4. What is insurable interest? Differentiate insurable interest in property from life: as
to extent, existence of insurable interest, basis, and what is the insurable interest.
The reasonable concern of a person to get insurance for any individual or property
against unanticipated catastrophes such as death, losses, and so on is known as
insurable interest.
Everyone has a vested insurance in their life and health:
(a) In the case of himself, his spouse, and his children;
(b) Of any person on whom he relies for education or assistance in whole or in part, or
in whom he has a financial interest;
(c) Of any person owing him a legal duty for the payment of money, property, or
services, the fulfilment of which might be delayed or prevented by death or illness; and
(d) Of any person whose life is dependent on any estate or interest vested in him.
On the other hand, An insurable property interest could include: A current interest, A
inchoate interest based on an existing one; or An expectation accompanied by an
existing interest in the source of the expectation.
In terms as to the extent… A carrier or depository of any kind has an insurable interest
in something he holds as such, up to the extent of his liability, but not more than the
value of the thing.

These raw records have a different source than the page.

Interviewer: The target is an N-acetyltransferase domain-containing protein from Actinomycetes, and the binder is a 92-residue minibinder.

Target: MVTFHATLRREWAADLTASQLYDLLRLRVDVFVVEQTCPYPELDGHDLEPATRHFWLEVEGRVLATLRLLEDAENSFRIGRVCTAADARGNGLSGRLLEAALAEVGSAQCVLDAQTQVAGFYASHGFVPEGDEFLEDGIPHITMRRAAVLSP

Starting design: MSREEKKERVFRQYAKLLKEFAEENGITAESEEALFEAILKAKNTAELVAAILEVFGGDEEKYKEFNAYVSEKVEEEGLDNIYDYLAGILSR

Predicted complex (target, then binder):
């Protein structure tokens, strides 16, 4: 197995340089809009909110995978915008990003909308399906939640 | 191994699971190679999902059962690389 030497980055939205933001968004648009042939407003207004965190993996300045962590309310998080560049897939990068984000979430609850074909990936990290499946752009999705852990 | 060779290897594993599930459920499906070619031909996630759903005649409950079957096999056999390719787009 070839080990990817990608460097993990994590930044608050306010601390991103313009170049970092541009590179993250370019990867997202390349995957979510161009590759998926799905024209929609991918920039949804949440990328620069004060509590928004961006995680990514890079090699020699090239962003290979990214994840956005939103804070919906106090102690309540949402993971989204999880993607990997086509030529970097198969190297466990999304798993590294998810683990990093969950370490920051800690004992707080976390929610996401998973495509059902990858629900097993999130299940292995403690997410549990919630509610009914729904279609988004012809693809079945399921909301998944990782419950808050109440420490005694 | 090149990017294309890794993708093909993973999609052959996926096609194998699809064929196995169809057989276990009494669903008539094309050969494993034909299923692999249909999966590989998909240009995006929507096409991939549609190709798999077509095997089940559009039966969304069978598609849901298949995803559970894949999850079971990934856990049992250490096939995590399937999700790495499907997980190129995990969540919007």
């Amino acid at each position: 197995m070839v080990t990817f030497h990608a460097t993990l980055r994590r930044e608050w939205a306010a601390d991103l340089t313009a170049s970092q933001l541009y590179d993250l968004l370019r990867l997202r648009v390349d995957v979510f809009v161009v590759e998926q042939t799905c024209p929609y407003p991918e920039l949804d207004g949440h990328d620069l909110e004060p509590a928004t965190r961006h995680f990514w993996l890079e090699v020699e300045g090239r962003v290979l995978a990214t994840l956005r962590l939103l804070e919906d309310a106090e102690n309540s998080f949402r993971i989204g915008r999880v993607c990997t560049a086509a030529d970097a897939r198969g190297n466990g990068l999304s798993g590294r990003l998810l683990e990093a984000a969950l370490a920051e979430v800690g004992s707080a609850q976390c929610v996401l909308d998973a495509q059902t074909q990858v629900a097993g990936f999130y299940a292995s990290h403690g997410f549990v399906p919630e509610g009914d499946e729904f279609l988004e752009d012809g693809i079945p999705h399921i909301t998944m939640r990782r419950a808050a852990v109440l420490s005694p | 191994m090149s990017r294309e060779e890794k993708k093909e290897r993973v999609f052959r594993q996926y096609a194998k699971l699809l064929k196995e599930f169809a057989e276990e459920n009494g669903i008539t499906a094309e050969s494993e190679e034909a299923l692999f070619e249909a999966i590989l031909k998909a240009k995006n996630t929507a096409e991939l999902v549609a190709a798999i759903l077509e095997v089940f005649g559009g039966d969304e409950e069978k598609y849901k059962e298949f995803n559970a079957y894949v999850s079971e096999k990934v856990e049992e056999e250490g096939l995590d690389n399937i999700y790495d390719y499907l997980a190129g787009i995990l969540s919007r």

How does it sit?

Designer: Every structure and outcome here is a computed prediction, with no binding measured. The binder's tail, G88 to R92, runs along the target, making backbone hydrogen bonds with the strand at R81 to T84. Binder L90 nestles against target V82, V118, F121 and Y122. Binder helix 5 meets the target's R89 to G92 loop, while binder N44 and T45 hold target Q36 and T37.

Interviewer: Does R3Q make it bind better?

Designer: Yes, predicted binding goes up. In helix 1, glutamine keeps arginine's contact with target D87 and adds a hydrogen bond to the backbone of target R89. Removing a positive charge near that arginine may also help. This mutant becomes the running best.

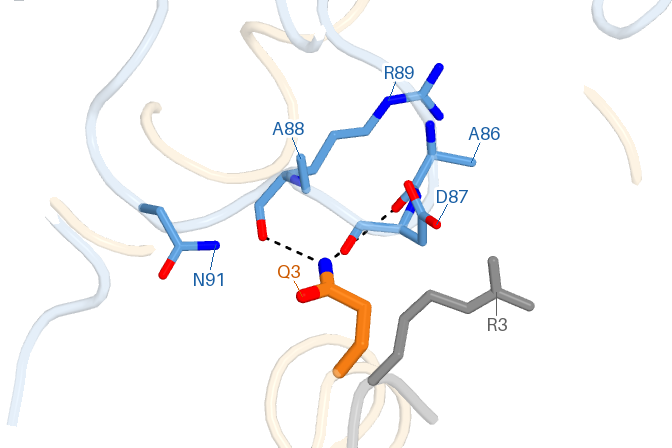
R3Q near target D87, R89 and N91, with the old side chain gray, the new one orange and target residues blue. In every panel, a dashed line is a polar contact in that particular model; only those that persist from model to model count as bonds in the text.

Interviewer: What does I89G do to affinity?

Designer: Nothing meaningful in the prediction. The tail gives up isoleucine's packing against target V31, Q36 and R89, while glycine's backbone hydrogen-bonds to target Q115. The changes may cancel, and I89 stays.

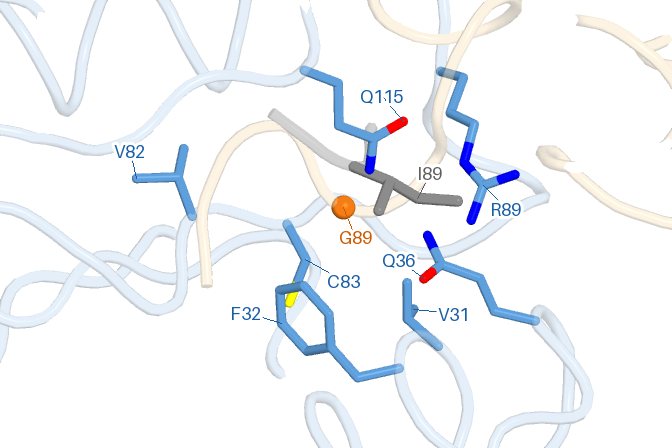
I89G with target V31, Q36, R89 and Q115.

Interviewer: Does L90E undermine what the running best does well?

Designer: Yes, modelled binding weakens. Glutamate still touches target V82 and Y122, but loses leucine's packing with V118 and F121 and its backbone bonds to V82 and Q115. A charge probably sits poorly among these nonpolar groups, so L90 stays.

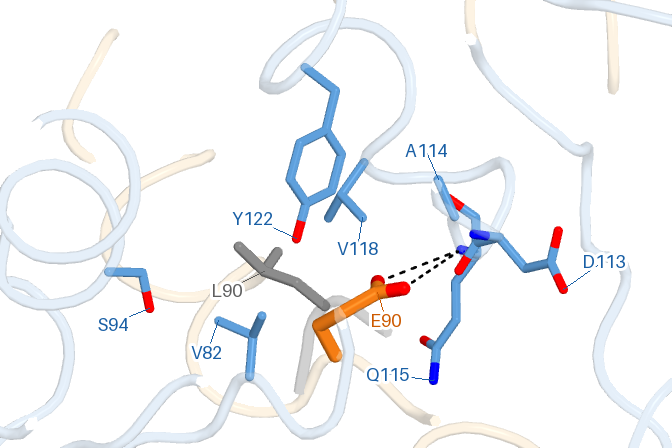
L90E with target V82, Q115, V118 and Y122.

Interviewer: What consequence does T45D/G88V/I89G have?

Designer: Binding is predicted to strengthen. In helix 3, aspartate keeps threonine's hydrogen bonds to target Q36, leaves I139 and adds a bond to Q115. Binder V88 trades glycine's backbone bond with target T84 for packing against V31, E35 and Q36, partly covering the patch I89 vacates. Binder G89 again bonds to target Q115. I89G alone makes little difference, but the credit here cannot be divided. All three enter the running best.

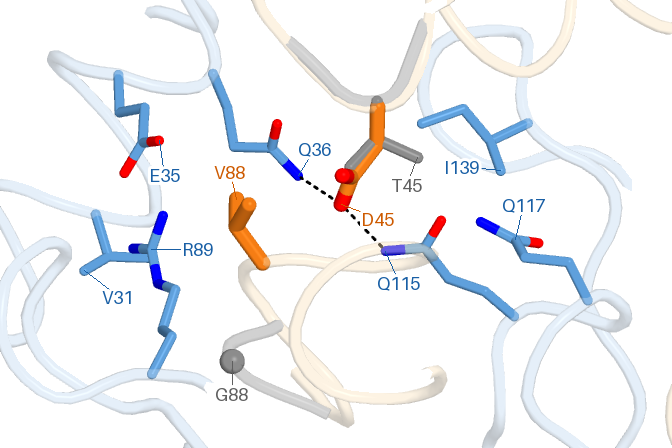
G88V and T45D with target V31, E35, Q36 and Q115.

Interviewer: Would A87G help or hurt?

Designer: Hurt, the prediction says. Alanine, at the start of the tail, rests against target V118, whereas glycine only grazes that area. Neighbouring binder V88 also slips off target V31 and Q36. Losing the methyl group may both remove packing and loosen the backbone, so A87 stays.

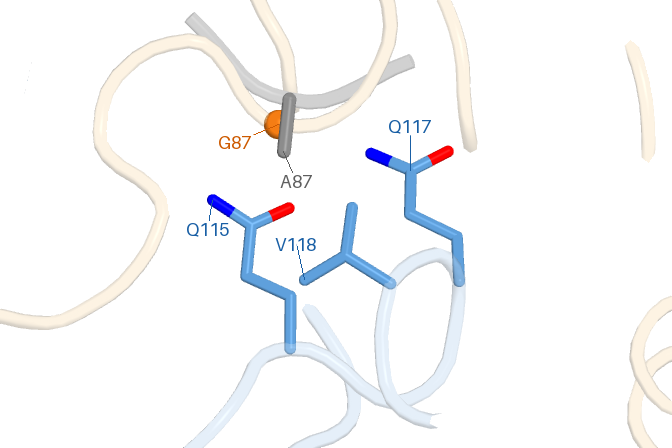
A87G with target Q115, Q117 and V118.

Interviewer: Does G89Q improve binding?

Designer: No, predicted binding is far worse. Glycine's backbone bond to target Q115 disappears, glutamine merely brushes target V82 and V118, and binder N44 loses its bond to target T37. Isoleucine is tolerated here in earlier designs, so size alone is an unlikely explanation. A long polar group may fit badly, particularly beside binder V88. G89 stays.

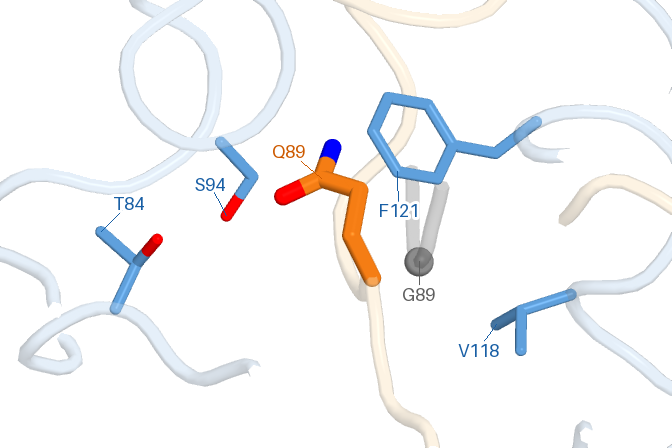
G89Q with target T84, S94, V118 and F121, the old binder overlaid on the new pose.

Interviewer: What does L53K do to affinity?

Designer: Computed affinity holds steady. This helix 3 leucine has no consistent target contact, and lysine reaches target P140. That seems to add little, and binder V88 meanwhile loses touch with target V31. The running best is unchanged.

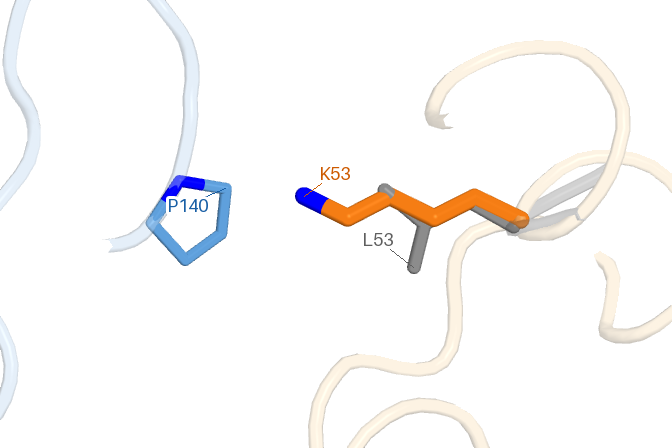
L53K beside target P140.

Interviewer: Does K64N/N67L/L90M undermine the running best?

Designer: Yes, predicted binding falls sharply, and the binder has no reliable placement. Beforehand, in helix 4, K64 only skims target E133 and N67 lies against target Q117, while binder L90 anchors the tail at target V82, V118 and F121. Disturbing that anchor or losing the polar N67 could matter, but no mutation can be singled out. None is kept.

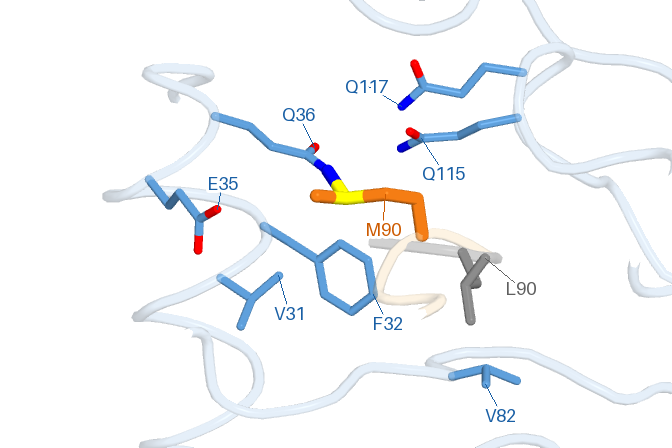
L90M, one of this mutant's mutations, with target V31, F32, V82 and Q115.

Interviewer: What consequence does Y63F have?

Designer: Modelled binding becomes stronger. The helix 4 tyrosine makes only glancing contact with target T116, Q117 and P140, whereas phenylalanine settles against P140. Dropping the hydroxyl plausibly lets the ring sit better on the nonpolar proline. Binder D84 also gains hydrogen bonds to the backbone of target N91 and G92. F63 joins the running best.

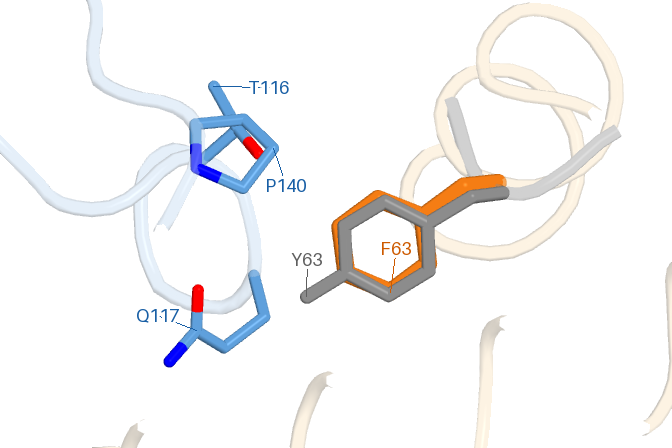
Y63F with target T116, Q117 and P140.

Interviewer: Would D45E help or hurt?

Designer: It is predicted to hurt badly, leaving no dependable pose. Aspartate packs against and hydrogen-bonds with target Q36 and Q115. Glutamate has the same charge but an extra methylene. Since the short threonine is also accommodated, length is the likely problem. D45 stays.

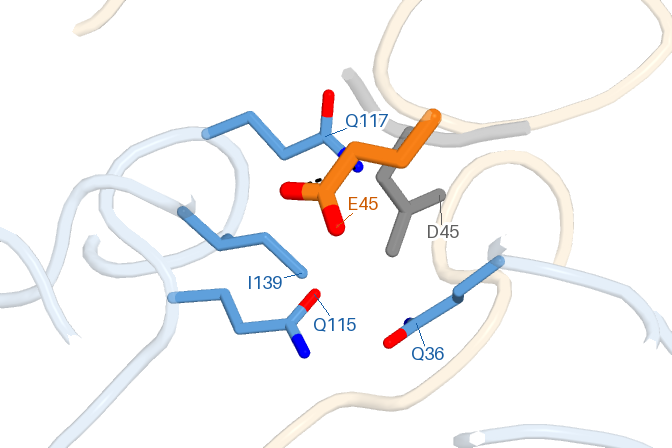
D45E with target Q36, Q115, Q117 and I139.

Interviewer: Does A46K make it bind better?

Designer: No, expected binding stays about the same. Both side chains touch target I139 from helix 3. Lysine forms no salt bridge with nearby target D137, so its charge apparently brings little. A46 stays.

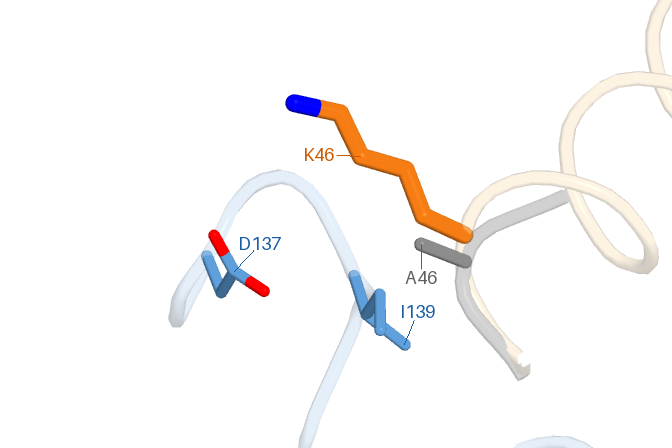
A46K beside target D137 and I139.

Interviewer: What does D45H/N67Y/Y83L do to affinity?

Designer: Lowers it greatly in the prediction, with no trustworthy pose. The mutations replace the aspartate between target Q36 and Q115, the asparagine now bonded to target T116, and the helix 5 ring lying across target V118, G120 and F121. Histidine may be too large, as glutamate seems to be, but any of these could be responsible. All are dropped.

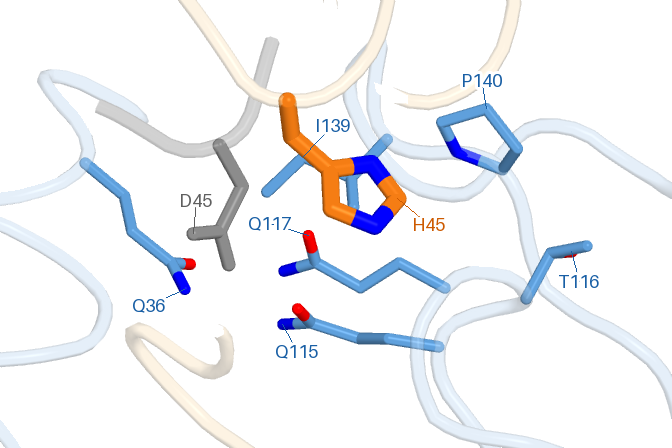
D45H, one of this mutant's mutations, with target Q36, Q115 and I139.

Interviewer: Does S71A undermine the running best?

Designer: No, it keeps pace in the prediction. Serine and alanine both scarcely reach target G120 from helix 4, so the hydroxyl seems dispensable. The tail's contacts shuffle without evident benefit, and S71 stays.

The measure of an insurable interest in property is the extent to
which the insured might be damnified by loss or injury thereof.
In terms to existence… An interest in property insured must exist when the insurance
takes effect, and when the loss occurs, but need not exist in the meantime; and interest
in the life or health of a person insured must exist when the insurance takes effect, but
need not exist thereafter or when the loss occurs.
In terms of basis… A change of interest in an insured thing following the occurrence of
an injury that results in a loss has no bearing on the insured's right to indemnity for the
loss, A change of interest in one or more of multiple distinct goods, each of which is
independently insured by a policy, does not preclude coverage for the others. On the
death of the insured, a change of interest by will or succession does not prevent an
insurance; rather, his interest in the insurance goes to the person who takes his interest
in the thing insured.
If you would suffer some type of loss if that person or property were to be lost or
damaged, you have an insurable interest in it. Furthermore, the ongoing presence of
that person or item would benefit you financially. As a result, it would make sense for
you to buy insurance on it so that you can keep receiving those benefits.

5. What are the grounds that an insurance contract could be rescinded? Illustrate
each.
Grounds:
1. The insurer's right to terminate the contract if certain conditions are met after the
non-life policy's effective date. In this instance, the insurer has the authority to
decide whether or not to extend the contract beyond the effective date.
2. Failure to pay a premium, conviction of a crime arising from acts that increase the
hazard insured against, and discovery of fraud or material misrepresentation.